Ora, il prossimo gruppo ha molto a che fare coi Fab Four. Sì, proprio i Beatles. Non tanto direttamente, quanto indirettamente. Infatti, i queattro ragazzotti in questione, tre americani di Los Angeles più un inglese, vengono scritturati dalla NBC nel 1965 come attori; dovevano interpretare sullo schermo la storia di una band che voleva diventare famosa come John Paul George e Ringo, ma senza riuscirci. Peccato che i Monkees trasformano la stessa sigla del programma in un piccolo hit, e nello stesso anno (1966) con Last Train to Clarksville e soprattutto I’m A Believer (esatto, quella che gli Smash Mouth hanno rifatto benissimo per Shrek non riuscendo comunque a superare lo splendore dell’originale) fanno un botto tale che i dirigenti della NBC (e della RCA, che pubblicherà i loro dischi) intravedono la nuova gallina dalle uova d’oro. Ragion per cui, in un solo anno, i Monkees pubblicheranno ben tre dischi, prova dura ma che dà esaltanti e insperati frutti. Ma il ferro va battuto finchè è caldo, e nel 1968 escono altri due dischi, frutto della collaborazione con un altro astro nascente, Harry Nilsson (sì, quello di Everybody’s Talkin’); il primo contiene due gemme come “Pleasant Valley Sunday” e “Words”, il secondo quella “Valleri” che da sola venderà oltre un milione di copie, roba che neanche lontanamente ci si sarebbe aspettati. E’ una vera e propria Monkees-mania!
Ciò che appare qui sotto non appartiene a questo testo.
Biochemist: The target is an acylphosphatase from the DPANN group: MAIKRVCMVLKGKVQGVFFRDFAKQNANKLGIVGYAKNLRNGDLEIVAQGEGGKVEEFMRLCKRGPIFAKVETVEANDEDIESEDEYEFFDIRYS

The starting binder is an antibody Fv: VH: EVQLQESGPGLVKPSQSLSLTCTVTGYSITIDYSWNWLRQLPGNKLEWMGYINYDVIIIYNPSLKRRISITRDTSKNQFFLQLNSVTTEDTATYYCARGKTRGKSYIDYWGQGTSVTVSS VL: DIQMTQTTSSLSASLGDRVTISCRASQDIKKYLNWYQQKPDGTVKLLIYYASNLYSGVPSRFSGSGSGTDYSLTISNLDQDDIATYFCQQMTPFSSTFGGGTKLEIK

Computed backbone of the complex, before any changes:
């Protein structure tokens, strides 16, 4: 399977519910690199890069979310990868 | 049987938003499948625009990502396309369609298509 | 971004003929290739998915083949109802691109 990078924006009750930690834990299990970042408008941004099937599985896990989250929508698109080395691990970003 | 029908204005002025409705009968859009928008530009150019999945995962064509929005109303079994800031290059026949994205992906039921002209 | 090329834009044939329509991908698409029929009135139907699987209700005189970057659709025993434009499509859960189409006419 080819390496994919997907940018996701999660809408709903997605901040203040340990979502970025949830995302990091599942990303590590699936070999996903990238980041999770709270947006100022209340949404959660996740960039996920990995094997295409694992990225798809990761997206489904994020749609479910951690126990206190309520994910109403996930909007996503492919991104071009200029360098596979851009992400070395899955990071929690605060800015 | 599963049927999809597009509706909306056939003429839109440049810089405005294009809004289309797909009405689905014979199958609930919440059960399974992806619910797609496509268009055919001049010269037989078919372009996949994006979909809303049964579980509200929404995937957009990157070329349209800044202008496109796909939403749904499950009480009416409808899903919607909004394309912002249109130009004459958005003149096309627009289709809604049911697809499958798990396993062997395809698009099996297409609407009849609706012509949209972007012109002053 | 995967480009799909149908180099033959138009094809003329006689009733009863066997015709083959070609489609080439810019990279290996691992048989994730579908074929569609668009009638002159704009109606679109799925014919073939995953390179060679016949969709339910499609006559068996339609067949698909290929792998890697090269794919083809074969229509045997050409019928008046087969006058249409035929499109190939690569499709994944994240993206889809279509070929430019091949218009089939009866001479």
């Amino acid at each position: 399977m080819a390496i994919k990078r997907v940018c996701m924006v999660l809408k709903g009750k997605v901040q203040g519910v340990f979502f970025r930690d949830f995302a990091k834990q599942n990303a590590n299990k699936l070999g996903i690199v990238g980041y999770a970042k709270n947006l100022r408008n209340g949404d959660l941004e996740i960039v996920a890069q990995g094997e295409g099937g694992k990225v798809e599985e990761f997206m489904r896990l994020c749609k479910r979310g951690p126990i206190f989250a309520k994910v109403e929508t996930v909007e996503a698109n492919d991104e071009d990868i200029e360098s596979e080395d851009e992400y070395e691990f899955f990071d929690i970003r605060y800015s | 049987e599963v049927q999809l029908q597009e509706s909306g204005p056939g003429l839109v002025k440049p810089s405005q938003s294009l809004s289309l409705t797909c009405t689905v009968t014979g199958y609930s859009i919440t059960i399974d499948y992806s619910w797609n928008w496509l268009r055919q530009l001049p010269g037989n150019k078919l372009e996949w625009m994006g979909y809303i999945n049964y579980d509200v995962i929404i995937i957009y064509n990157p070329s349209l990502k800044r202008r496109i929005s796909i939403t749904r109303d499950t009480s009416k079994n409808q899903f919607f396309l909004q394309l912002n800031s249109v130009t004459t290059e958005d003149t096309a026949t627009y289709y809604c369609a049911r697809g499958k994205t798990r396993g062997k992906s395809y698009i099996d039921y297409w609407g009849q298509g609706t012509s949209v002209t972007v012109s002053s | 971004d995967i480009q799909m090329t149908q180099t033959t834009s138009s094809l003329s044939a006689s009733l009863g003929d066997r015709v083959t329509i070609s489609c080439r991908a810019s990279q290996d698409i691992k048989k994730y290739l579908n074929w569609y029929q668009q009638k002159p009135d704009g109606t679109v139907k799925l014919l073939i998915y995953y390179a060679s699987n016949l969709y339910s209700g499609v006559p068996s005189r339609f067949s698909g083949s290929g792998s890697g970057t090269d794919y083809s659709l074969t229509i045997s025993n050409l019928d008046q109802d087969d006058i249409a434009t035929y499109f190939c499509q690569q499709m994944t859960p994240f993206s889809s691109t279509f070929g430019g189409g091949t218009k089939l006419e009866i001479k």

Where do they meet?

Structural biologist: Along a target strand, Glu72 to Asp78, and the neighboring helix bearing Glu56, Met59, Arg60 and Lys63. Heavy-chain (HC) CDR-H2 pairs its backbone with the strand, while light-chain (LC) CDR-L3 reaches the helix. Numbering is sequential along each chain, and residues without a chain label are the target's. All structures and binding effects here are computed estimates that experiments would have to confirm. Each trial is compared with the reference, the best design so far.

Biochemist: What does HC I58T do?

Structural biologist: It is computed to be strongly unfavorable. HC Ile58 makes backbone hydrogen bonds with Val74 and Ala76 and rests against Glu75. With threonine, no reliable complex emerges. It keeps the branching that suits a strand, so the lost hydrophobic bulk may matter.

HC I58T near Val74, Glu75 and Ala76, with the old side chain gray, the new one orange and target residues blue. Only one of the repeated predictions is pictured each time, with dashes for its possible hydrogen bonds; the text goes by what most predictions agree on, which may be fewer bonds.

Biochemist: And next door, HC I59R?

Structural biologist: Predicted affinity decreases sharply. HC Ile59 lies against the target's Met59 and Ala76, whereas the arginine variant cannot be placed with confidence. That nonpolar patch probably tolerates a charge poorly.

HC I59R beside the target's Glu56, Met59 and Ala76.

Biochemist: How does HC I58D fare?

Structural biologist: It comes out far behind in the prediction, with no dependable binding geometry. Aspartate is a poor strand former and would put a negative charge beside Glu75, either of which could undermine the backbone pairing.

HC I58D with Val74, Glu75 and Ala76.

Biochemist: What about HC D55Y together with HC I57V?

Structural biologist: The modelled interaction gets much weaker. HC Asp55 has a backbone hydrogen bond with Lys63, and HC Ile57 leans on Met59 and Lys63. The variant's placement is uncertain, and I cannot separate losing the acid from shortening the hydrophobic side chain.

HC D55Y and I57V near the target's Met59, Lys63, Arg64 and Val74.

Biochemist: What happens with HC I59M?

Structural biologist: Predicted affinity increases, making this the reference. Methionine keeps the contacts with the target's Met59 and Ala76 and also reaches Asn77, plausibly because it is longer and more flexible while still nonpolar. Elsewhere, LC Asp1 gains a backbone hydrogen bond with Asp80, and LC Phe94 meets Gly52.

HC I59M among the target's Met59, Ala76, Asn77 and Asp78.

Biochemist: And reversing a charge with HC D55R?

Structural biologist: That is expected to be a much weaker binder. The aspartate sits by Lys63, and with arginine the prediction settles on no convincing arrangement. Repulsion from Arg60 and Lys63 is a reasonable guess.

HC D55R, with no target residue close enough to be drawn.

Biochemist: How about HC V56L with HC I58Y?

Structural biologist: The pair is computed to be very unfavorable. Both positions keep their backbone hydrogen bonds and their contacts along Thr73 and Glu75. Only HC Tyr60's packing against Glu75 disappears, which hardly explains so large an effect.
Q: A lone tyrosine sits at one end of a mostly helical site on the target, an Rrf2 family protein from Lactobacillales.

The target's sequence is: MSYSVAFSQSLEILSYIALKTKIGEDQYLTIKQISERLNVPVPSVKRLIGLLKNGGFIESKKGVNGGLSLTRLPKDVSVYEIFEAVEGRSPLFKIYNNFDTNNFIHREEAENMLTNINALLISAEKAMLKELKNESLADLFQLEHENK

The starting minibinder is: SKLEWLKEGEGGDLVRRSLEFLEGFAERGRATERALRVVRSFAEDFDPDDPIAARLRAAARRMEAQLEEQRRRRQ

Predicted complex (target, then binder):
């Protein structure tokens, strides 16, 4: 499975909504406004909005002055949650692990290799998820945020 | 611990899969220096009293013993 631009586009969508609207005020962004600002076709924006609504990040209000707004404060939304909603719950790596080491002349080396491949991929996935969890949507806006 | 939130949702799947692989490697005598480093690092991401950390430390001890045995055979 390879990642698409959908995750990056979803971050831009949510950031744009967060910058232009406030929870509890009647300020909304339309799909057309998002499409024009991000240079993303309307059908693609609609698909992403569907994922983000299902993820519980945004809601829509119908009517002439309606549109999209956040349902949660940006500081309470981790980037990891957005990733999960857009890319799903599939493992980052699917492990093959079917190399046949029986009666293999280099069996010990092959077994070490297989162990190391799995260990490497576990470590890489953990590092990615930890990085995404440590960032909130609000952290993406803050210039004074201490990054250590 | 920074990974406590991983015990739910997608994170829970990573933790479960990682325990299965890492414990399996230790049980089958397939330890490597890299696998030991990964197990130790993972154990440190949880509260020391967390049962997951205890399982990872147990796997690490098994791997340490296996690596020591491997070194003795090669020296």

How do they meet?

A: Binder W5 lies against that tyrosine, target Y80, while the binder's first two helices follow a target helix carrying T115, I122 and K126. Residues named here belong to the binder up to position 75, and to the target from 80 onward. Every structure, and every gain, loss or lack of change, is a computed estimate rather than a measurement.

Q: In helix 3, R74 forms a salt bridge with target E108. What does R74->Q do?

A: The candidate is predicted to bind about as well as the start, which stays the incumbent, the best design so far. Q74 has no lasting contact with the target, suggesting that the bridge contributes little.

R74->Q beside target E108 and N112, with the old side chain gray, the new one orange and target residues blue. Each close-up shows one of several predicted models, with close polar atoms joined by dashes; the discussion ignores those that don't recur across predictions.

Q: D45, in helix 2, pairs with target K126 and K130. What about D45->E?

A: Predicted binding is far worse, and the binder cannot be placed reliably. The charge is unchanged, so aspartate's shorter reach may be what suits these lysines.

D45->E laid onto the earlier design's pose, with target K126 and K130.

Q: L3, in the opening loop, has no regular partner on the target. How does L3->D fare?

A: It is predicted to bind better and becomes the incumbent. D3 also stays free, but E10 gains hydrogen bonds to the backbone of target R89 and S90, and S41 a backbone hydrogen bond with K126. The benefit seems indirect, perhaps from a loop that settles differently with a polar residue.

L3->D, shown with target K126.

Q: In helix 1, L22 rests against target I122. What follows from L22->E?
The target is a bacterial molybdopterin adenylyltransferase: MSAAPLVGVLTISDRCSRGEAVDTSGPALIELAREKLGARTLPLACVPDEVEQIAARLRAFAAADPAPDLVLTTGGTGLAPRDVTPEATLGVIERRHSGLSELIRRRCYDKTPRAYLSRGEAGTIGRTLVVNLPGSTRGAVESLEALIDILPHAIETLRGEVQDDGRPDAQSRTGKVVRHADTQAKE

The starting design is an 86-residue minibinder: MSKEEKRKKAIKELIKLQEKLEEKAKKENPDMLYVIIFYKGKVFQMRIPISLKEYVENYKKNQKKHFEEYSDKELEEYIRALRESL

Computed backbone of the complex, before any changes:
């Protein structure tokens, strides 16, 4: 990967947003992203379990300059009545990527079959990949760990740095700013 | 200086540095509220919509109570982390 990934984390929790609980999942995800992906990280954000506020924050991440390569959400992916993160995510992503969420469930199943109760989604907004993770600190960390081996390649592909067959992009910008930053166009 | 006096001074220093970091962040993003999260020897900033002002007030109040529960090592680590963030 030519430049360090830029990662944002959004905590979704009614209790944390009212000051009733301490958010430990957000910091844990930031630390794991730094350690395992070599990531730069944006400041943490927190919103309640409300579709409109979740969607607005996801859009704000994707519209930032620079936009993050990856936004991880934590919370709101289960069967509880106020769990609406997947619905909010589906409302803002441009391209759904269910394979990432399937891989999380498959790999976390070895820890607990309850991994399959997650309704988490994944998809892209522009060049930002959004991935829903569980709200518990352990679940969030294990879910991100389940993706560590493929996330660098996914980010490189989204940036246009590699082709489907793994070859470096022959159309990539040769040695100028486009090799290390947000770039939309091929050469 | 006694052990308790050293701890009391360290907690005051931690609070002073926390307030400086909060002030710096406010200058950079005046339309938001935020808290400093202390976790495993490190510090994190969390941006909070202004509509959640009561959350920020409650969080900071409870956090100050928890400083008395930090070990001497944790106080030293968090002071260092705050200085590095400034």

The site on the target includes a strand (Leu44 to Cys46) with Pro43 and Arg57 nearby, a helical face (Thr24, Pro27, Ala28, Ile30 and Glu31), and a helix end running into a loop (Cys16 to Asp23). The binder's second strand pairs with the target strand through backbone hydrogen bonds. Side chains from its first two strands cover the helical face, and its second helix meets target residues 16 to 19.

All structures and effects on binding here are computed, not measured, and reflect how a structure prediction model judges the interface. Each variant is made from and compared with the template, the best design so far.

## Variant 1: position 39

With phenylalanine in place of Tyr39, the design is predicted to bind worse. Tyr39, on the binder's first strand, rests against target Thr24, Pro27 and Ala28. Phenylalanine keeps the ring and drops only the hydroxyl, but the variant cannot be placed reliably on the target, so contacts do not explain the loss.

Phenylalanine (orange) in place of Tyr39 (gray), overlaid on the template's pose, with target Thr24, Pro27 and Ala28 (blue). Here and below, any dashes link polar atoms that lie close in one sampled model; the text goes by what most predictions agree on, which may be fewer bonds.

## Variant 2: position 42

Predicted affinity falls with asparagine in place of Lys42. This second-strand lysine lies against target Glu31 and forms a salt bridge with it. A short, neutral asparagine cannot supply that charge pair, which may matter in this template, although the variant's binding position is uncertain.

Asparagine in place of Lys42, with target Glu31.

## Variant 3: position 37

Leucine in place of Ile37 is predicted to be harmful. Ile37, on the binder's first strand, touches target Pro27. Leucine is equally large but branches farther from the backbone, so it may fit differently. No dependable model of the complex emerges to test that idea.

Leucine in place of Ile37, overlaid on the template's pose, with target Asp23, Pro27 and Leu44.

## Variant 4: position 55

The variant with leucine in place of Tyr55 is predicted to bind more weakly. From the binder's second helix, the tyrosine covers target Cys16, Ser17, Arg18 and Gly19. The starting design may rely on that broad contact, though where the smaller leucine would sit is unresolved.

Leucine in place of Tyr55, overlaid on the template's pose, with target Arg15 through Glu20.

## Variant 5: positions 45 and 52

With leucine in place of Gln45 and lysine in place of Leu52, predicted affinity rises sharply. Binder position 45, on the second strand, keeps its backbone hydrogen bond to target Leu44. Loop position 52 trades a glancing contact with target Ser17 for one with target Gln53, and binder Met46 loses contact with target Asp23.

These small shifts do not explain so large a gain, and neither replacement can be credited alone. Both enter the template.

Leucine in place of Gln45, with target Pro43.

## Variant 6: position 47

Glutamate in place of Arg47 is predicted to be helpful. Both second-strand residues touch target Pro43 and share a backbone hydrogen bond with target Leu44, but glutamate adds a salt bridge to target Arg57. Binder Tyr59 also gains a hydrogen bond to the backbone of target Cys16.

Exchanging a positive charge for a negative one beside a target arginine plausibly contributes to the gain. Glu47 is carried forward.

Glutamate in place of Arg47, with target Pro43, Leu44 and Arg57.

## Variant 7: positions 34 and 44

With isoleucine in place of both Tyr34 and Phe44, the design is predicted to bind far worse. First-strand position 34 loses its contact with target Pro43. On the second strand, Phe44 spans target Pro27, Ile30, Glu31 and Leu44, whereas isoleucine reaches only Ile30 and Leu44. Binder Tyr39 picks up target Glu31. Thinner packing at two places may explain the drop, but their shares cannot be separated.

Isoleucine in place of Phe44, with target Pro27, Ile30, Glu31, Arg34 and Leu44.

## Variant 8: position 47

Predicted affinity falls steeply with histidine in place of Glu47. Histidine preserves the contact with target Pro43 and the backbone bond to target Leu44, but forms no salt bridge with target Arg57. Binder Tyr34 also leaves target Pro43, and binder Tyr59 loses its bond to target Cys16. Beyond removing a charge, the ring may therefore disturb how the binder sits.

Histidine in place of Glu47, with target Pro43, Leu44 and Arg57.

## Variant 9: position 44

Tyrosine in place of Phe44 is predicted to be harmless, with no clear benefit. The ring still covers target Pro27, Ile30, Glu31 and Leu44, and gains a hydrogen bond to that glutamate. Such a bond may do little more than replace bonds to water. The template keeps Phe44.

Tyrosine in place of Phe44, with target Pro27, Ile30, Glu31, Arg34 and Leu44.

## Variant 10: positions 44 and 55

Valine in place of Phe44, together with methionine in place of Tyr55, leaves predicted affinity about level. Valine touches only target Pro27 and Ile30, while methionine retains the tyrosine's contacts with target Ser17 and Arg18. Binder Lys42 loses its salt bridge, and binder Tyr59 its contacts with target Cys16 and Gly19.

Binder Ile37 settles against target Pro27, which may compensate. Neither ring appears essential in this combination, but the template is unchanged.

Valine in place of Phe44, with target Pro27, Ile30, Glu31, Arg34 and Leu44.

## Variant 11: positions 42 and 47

Ma qui il giocattolo si rompe; cinque album in nemmeno due anni, una dozzina di singoli sono quanto la magica macchina sforna-hit riesce a produrre prima che le continue apparizioni televisive e i ritmi frenetici di produzione a cui è sottoposta svuotino completamente il serbatoio e riducano i Monkees a una sbiadita copia di loro stessi, spremuti tra 1969 e 1970 e costretti a pubblicare roba davvero di poco conto, prima di sciogliersi e di riunirsi tristemente a metà anni ’80 con un disco che definire brutto è un eufemismo (lasciamo perdere quello di metà ’90 che è buono giusto a non far traballare qualche sedia sbilenca).
Se volete gustarvi il meglio di questa combriccola, cercate una compilation che raccolga i singoli, preparate la parrucca a caschetto e gli stivaletti, e dateci dentro. Yeeeeeee!